As the museum’s new exhibit Destination Moon opened on a recent morning, tourists filtered in, many wearing Star Wars shirts and other gear supporting sci-fi shows. One visitor strolled past a case showing the fender of the lunar rover from Apollo 17 while wearing a Baby Yoda bag (yes, his name is Grogu, please don’t email us).

Other visitors, though, were drawn by the science facts on display.

“It’s kind of what inspired me to become an engineer,” says Derek Chan, who works with satellites in the defense industry. He stayed up to watch the Artemis launch this fall and is looking forward to people going back, even though the moon isn’t the most appealing body in the sky.

“To be honest, I don’t think there’s really too much on the moon. But being able to go back to the moon…hopefully build a moon base up there. Later on when we go to Mars, there might be some lessons learned,” he says. “It’s a better way of spending taxpayer’s money, I would say.”

“It’s a great investment” says visitor Chris Healy, who described himself as a “conservative Republican tightwad” as he stood a few feet from Neil Armstrong’s spacesuit. He grew up watching moon missions on TV, and thinks they serve as an inspiration.

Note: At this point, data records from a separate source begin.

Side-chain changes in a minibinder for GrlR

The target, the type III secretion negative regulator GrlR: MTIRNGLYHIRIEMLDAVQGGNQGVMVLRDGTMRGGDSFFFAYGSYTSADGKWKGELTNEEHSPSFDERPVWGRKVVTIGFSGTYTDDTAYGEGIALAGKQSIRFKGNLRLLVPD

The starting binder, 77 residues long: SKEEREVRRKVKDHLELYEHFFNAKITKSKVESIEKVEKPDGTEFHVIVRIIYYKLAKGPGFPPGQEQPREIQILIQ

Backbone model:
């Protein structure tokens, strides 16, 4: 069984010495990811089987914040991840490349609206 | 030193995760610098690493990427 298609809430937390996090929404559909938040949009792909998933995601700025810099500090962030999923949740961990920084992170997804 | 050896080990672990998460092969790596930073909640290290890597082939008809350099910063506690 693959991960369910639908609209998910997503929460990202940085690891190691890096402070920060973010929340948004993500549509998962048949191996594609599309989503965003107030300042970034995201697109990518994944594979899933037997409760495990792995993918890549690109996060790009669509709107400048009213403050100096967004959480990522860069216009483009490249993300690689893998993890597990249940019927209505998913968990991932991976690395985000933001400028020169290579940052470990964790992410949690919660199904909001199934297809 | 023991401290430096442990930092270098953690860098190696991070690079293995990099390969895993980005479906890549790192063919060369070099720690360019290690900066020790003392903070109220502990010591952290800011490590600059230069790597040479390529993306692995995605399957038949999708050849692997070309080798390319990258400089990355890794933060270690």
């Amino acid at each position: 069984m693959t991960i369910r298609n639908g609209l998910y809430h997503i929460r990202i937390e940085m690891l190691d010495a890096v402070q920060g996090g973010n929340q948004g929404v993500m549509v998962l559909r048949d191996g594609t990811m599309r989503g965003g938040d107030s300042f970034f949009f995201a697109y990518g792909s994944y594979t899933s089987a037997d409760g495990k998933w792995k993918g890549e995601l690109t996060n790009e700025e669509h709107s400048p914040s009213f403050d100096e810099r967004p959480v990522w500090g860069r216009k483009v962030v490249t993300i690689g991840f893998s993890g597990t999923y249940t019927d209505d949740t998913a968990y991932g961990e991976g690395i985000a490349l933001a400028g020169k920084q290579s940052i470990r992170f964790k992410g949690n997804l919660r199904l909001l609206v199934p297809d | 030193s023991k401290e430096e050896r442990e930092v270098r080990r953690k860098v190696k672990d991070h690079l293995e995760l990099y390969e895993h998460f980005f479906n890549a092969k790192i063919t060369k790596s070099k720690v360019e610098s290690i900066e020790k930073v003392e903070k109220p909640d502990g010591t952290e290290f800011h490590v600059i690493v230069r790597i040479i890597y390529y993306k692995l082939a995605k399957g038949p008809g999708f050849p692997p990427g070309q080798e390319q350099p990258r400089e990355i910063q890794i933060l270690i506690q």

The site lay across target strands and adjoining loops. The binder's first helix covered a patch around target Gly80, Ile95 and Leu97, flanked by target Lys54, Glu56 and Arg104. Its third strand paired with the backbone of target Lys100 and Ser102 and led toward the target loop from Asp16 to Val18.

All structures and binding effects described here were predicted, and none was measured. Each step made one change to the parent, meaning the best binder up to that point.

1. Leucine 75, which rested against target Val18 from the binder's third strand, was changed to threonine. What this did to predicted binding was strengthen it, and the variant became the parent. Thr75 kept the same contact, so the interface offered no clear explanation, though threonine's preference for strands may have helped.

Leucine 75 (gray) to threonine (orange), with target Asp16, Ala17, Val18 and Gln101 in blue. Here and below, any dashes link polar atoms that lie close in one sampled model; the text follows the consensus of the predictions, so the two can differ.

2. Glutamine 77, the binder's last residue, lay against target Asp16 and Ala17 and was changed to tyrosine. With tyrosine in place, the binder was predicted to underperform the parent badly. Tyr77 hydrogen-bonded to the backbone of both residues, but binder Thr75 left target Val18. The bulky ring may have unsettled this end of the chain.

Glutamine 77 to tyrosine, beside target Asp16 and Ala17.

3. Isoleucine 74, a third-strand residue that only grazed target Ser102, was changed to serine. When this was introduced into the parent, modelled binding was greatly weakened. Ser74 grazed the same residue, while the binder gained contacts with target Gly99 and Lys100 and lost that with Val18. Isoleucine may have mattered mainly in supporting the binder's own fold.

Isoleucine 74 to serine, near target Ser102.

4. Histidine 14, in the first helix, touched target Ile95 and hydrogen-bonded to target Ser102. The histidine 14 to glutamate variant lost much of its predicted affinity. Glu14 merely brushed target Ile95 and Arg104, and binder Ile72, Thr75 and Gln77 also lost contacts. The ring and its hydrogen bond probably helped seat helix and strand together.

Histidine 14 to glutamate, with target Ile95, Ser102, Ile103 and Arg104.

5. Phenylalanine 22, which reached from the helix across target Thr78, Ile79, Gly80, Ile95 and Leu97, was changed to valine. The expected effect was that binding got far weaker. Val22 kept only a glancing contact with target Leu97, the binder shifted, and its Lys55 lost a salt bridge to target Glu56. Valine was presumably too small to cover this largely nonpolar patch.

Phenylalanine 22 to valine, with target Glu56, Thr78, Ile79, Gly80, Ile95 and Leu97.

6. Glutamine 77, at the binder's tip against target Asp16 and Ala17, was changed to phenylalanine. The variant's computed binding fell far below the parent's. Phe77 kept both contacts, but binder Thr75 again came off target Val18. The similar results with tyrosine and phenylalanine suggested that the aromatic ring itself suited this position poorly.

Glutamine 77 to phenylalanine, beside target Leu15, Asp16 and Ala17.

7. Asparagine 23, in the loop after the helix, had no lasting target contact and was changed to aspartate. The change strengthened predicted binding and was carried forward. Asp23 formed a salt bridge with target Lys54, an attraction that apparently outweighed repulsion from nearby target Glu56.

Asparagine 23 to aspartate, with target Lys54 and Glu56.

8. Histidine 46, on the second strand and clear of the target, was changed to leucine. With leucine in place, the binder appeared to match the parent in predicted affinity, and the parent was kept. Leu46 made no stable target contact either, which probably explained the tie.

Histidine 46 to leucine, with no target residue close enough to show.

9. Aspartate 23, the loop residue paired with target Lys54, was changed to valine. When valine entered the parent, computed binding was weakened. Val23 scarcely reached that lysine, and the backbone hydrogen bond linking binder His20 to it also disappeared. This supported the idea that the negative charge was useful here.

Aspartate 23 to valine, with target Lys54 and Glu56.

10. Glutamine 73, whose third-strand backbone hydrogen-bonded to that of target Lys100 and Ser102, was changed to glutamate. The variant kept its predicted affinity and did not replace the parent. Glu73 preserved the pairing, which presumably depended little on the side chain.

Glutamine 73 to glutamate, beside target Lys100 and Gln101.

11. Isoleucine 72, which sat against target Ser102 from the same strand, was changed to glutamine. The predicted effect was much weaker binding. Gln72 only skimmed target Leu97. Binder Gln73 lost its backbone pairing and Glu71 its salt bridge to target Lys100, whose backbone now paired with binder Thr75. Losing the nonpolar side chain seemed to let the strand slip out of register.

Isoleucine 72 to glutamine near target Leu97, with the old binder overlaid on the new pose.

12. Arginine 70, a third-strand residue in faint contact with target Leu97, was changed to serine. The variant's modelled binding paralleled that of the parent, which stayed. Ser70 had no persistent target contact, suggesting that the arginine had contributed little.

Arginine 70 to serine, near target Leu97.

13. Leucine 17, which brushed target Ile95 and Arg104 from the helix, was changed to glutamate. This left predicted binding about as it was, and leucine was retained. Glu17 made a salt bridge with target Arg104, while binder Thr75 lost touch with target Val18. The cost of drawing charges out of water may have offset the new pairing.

There’s likely a bias in the halls of a museum dedicated to space, but outside of the museum, public support for NASA spending has climbed steadily for the last 20 years, according to Gallup. Pew finds that Americans want their country to be a leader in space exploration, with NASA playing a role in addition to the private companies that have helped to spur excitement.

Online, new telescopes spark viral moments and missions draw hundreds of thousands of followers on social media.

Of course, more than 600 million people watched the original moon landing, but what event draws 600 million people any more? Weitekamp points out that airplanes and even hot air balloons used to draw crowds of onlookers, and now space launches have become less of an event.

“I think that’s a part of the industry and the endeavor maturing and the public reaction being a little more niche than it is widespread,” Weitekamp says.

At the museum, even old launches are inspiring a new generation.

“We gotta see the moon stuff,” Thomas Bille, from Houston, told his kids as they walked through the museum lobby. Daughter Savannah, 7, hopes to be among those to go to the moon. “I really like the solar system and planets,” she says.

If all goes according to plan, people will be back on the moon before Savannah turns 10. She also has plans to go beyond.

“I’ve always wanted to go to Saturn,” she says.